Making Mud Pies: Commodities and Their Values
By Phoenix Cloutier
Marx, in the very first part of his work, lays out what his subject of study is—the commodity.
A commodity is:
- Something useful, that satisfies a need or want, like a car, food, or a jacket
- Something that is made not to be used by the person who made it but rather to be sold
Something’s usefulness is called its use-value. As in our examples above, almost everything you see in your life is a use-value. Even air and water have use-value! However, in order to be a commodity, a thing must satisfy both above conditions. If I make myself a sandwich, the sandwich is not a commodity. If I make a sandwich in order to trade it for your chips, the sandwich has become a commodity. In this way the sandwich is not immediately useful for me; I don’t really want to eat a sandwich. Instead, it is useful insofar as it can get me your chips. So, the sandwich’s use-value, its ability to satisfy hunger, is not related to its other quality: its exchangeability, its exchange-value.
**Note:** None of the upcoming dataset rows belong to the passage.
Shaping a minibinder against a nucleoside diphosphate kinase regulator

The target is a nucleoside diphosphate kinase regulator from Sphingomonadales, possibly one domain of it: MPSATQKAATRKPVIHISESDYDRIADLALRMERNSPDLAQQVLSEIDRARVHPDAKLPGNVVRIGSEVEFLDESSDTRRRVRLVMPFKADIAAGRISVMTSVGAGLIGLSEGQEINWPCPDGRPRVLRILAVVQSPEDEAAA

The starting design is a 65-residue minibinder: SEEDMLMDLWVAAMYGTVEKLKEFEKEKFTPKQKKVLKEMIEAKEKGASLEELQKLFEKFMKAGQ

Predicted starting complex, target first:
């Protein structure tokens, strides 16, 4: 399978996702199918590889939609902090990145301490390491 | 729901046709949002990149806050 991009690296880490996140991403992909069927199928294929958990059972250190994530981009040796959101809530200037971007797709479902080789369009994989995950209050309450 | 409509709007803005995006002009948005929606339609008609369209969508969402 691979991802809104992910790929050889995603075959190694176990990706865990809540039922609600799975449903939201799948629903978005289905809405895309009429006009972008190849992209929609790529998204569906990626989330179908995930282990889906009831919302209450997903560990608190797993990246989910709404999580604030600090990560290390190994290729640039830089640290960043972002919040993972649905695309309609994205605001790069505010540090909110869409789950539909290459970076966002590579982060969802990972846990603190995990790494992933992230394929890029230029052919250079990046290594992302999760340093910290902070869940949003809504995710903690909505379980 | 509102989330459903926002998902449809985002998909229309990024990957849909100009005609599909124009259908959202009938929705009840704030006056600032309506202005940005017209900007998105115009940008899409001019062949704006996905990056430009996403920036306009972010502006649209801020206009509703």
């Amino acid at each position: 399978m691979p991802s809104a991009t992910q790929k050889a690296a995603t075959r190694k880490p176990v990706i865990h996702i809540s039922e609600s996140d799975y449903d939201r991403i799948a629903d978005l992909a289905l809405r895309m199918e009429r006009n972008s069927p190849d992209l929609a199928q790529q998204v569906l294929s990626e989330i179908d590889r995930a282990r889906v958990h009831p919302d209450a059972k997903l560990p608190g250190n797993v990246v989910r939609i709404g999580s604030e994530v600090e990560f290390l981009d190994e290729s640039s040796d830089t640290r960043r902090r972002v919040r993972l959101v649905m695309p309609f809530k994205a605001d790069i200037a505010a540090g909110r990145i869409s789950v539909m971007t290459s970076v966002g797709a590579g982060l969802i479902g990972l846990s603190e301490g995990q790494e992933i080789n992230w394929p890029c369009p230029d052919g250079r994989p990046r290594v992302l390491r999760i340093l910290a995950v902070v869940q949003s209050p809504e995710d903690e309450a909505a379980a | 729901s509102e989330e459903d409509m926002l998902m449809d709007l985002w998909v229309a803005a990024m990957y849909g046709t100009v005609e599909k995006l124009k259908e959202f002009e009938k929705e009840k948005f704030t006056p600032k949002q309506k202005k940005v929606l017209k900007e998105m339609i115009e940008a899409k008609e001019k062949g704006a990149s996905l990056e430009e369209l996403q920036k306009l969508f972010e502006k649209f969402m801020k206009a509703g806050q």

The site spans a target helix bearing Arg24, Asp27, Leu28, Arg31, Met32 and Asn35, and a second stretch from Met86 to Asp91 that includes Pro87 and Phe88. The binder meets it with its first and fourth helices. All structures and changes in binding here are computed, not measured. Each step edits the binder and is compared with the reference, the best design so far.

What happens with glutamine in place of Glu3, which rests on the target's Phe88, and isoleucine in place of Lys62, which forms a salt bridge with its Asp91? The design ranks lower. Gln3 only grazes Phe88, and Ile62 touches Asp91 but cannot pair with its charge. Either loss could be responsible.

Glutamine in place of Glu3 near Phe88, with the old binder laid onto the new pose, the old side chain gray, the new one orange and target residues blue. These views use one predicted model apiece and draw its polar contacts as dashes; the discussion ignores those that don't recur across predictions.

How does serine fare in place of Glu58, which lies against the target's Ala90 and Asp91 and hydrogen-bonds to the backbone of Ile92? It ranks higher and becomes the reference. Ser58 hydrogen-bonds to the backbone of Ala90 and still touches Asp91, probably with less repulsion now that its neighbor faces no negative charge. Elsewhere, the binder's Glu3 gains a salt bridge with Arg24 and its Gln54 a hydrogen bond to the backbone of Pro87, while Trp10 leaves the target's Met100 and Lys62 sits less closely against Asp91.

Exchange-value is the ability of one thing to be traded for another. For example, 3 pencils=2 pieces of paper. This seems like a fair trade. How about 3 pencils=1 car? Why does the second seem unfair while the first fair? There is something common to the pencils, the paper, and the car, but it has nothing to do with what they physically are. All are used in different ways: a pencil to write, paper to write on, and a car to drive. The substance that is common to them is their exchange-value. It is purely quantitative, measurable by numbers, and completely separate from their physical qualities and their usefulness. A certain quantity of one thing can be traded for a certain quantity of something else, or at certain quantities our two things embody equal exchange-values.
What is common to all three of our commodities? They are all products of labor. A car is the product of factory work and the pencil and paper of the cutting down of forests. We are not referring to the individual types of labor that their production may require then, but to labor in general, undifferentiated labor. The amount of labor embodied in the commodity represents its Value.
Value, with a big V, is the subject of the book. We cannot see Value directly; it only becomes visible through exchange, through exchange-values.
If the more labor is in something, the more Value it has, then couldn’t I spend hundreds of hours making mud pies and have someone buy them at an exorbitant price because they embody so much labor? No. Everything in society has what is called a socially necessary labor time, the average time it takes to make something. Most books, shoes, and clothes take about the same amount of time to make. If I spend many more hours above that average time, it is rendered invalid. The only labor that produces Value is that which is at or below the socially necessary labor time.
Socially necessary labor changes over time, and thus Value changes overtime. Better machines, less waste, and better working organizations can all lower the necessary labor time of a thing.
Control Questions:
- What is a use-value?
- Can we see Value?
- What makes Value?
- Why is a car more valuable than a pencil?